Edward Jenner - Early Life

Early Life

Edward Jenner was born on 17 May 1749 (6 May Old Style) in Berkeley, as the eighth of nine children. His father was the vicar of Berkeley, so Jenner received a strong basic education. Jenner trained from the age of 17 for eight years in Chipping Sodbury,South Gloucestershire, as an apprentice to Daniel Ludlow, a surgeon. In 1770 Jenner became apprenticed in surgery and anatomy under surgeon John Hunter and others at St George's Hospital.

William Osler records that Hunter gave Jenner William Harvey's advice, very famous in medical circles (and characteristic of the Age of Enlightenment), "Don't think; try." Hunter remained in correspondence with Jenner over natural history and proposed him for the Royal Society. Returning to his native countryside by 1773, Jenner became a successful family doctor and surgeon, practicing on dedicated premises at Berkeley.

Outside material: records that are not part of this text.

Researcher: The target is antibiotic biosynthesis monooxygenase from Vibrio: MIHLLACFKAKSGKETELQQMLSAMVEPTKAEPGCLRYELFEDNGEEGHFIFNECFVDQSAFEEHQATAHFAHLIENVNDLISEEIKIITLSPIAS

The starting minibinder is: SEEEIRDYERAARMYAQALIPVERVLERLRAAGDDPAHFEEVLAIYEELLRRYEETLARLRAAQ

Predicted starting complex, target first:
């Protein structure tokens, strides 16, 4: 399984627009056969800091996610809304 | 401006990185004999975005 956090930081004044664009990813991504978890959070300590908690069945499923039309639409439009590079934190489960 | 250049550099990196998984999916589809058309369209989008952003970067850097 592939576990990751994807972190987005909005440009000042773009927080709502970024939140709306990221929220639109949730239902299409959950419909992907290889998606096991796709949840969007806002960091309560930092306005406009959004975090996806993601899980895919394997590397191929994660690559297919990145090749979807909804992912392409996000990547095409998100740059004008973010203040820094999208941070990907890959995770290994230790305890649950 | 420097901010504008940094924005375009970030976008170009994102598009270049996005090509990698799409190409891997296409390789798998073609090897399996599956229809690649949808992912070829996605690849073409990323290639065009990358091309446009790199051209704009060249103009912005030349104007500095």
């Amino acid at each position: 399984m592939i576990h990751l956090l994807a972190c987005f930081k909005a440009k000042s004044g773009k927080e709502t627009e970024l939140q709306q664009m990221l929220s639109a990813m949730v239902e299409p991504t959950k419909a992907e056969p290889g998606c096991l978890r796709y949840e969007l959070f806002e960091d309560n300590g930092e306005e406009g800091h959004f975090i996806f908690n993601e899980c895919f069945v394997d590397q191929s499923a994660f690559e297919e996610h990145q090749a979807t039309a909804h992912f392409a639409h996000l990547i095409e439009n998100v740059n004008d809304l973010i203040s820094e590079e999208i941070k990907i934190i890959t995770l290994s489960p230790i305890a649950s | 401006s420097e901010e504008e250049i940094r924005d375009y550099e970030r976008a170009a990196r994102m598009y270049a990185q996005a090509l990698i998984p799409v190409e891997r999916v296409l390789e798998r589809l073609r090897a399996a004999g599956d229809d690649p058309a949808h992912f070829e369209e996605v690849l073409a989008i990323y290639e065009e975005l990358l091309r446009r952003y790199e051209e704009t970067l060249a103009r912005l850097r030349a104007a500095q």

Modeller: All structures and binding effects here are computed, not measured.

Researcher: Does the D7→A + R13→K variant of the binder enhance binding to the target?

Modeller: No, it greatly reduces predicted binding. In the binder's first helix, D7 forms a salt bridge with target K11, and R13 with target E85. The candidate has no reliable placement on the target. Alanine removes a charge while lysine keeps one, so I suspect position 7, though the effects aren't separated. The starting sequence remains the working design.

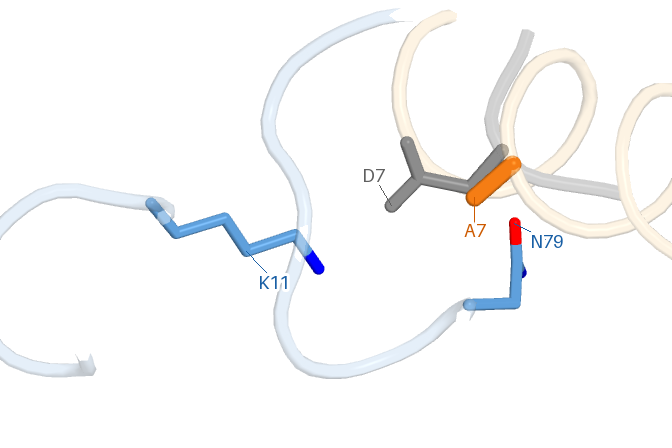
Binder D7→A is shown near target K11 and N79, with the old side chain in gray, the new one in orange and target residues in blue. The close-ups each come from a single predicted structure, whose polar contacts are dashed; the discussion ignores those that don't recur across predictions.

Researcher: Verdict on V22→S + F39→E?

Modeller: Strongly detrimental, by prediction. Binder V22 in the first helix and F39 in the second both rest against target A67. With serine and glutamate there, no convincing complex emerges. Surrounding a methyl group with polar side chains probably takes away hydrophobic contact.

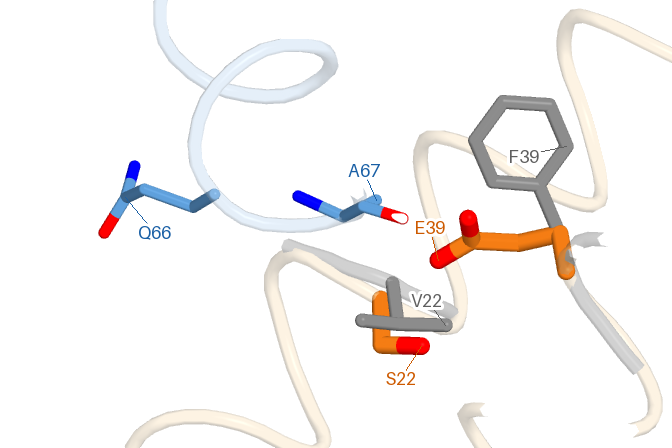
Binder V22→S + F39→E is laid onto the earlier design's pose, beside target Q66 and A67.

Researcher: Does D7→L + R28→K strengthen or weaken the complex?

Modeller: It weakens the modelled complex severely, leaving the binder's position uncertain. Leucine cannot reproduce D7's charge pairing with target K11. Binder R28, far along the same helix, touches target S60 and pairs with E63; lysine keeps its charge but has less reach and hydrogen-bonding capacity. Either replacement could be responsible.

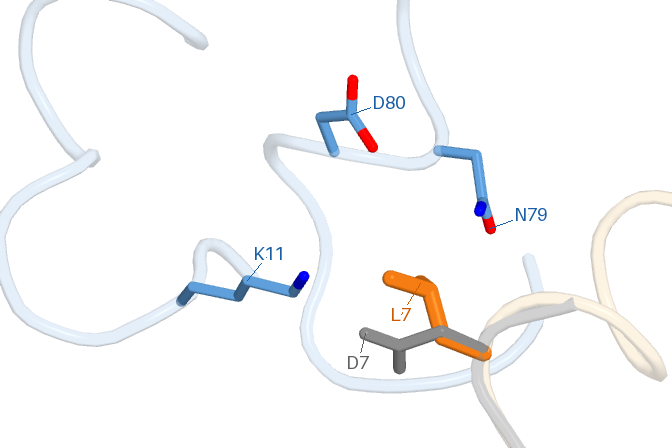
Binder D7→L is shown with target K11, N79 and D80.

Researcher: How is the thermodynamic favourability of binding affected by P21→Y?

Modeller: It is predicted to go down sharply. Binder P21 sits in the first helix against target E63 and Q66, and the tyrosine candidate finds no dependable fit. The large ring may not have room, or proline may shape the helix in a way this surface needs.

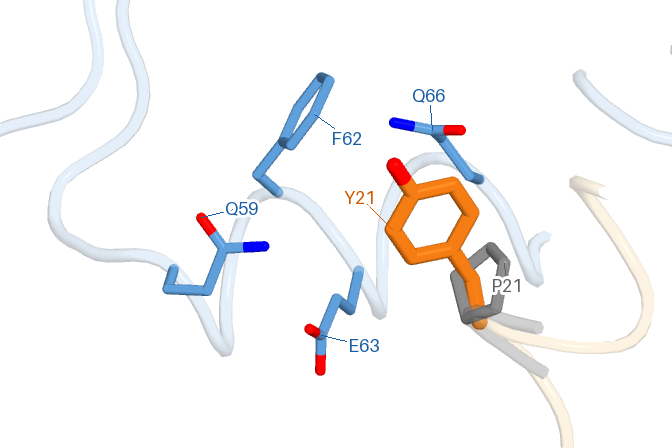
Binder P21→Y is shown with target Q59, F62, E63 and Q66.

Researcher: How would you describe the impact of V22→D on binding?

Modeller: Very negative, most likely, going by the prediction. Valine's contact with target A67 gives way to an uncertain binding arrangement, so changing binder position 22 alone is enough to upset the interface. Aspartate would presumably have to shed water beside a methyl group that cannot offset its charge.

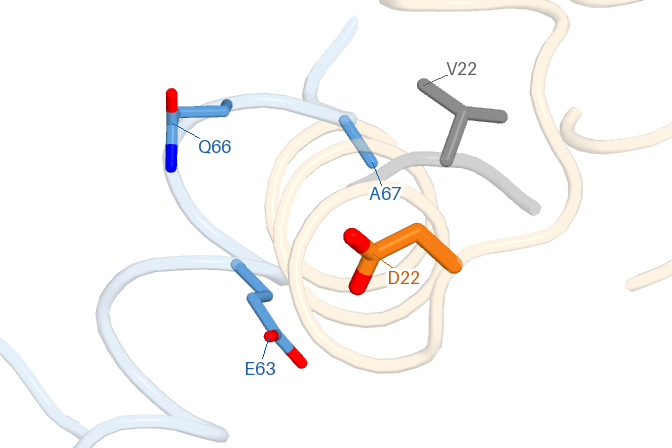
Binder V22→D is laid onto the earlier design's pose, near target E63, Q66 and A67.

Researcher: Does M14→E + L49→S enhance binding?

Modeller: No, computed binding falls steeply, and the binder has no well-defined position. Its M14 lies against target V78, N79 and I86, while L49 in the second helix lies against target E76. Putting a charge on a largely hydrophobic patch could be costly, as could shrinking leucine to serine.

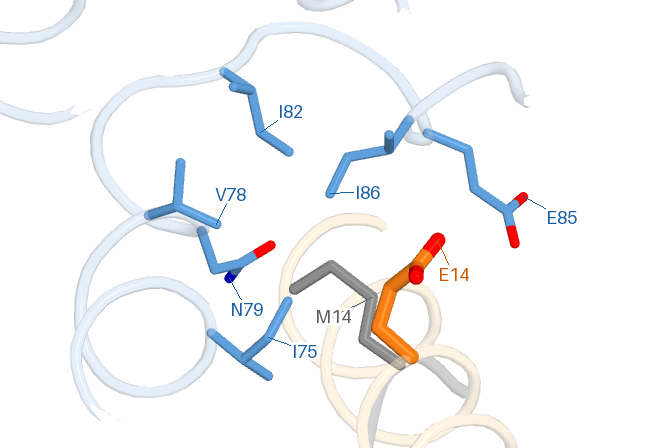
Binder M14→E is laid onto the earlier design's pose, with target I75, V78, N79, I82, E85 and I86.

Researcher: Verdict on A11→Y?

Jenner and others formed the Fleece Medical Society or Gloucestershire Medical Society, so called because it met in the parlor of the Fleece Inn, Rodborough, in Rodborough, Gloucestershire, meeting to dine together and read papers on medical subjects. Jenner contributed papers on angina pectoris, ophthalmia, and cardiac valvular disease and commented on cowpox. He also belonged to a similar society that met in Alveston, near Bristol.